Odom faced an internal investigation after the incident and the department found no wrongdoing, former interim chief Scott Chandler told The Island Packet in May.

What Odom did was in accordance with the Bluffton Police Department’s policy and practice, according to the lawsuit, thus the department “encourages, and is the moving force behind Defendant Odom’s objectively unreasonable use of force against (Lockett) by hiring and retaining unqualified officers, and by failing to adequately train, supervise, and control its officers.”

By not adequately investigating and disciplining officers who have used excessive force, the department “manifests a complete, total, and reckless disregard for the rights of its citizens,” the lawsuit says.

Specifically, the lawsuit alleges Odom and the Bluffton Police violated state law by depriving Lockett of at least five of her constitutional rights:

The right to be free from unreasonable and illegal searches and seizures

The right to be free from excessive and unreasonable force

The right to be free from unlawful force

The right to be free of unlawful, reckless, wanton, and conscience shocking deadly and/or excessive force

The right to be free from deprivation of liberty and injury without substantive due process and state created/enhanced danger

Bluffton town attorney Terry Finger declined to comment Thursday afternoon, citing ongoing litigation.

Odom wrote in the incident report that he smelled marijuana coming from the inside of Lockett’s car before he broke the window. In the dashcam footage, Odom did not tell Lockett he smelled marijuana nor did he ask her about it prior to shattering the window.

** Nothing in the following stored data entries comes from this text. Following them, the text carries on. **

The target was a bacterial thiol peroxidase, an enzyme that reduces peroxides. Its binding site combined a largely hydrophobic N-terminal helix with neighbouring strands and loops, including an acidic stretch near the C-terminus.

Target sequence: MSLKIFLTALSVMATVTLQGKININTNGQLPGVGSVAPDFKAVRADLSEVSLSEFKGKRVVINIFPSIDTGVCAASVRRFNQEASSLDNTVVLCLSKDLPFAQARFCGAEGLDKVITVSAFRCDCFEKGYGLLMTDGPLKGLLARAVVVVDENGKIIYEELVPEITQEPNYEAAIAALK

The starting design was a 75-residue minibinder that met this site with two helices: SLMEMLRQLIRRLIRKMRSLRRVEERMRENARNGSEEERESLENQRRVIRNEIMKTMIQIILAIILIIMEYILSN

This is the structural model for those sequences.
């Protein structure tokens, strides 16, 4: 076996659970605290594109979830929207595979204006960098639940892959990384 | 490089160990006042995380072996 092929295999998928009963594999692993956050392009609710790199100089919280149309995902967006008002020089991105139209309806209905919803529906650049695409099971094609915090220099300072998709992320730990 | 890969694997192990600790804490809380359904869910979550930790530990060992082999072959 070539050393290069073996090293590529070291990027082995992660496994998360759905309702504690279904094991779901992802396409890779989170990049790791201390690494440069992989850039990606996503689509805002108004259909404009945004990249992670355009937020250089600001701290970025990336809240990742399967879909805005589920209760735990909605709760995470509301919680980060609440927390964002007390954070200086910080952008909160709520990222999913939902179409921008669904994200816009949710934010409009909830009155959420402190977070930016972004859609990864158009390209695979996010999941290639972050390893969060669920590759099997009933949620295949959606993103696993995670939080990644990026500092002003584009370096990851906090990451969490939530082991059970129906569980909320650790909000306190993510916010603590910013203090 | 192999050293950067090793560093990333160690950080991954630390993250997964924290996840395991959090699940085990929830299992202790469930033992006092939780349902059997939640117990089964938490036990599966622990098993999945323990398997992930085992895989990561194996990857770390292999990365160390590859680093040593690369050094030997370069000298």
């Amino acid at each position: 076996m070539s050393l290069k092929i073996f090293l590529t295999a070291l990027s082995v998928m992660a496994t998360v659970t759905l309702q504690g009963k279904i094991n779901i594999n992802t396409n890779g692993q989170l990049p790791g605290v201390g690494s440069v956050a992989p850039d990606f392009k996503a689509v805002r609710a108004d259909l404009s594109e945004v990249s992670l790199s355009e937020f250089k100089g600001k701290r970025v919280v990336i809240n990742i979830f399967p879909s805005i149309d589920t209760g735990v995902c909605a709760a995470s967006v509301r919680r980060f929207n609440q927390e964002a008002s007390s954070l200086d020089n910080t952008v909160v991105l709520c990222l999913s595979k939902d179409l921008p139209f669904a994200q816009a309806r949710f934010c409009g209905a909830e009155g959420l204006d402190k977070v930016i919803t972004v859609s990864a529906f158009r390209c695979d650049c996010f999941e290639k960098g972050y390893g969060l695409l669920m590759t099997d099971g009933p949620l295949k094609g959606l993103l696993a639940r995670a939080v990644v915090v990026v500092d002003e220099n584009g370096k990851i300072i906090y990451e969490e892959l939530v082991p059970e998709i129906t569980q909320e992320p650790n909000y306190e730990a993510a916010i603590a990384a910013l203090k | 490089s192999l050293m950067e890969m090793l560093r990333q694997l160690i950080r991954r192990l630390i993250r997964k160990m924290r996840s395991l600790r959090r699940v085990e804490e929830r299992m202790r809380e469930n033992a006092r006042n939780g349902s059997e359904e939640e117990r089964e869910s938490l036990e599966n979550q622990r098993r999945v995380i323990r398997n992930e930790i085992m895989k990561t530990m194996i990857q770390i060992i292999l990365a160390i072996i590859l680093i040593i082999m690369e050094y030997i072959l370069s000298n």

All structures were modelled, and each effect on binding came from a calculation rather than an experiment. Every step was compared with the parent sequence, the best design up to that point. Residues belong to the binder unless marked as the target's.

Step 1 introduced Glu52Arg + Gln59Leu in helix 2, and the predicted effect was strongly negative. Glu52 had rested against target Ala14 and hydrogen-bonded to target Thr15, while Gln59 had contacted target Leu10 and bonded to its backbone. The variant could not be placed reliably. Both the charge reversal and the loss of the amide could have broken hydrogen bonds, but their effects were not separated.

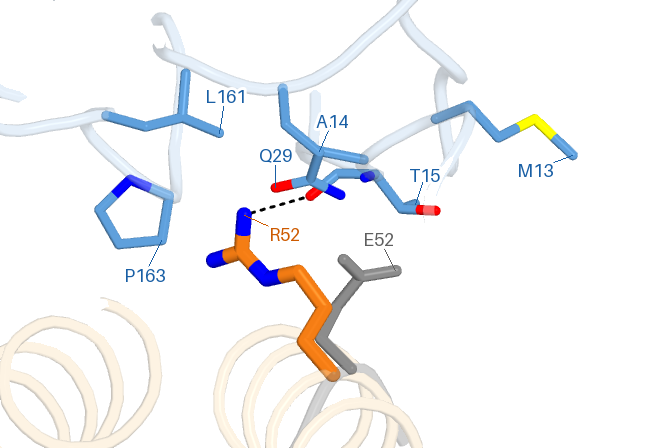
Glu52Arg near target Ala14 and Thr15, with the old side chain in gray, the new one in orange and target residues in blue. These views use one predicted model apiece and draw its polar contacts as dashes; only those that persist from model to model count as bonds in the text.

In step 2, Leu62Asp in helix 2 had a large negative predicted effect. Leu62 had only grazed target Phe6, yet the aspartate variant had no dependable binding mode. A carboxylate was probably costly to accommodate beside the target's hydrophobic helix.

Odom wrote in his report he tried to prevent Lockett from rolling the window up “due to Lockett’s erratic driving and ... her initial willingness to have her window down and then suddenly attempting to cut off contact ....”

That, he said in the report, gave him probable cause to search the vehicle. Odom also said he was concerned for the safety of the child inside the car.

Lockett was charged with reckless driving, resisting arrest, and possession of marijuana after Odom searched her vehicle and found less than half a gram of marijuana in a small, black, plastic bottle inside a diaper bag on the front passenger floorboard.

She spent the night in the Beaufort County Detention Center.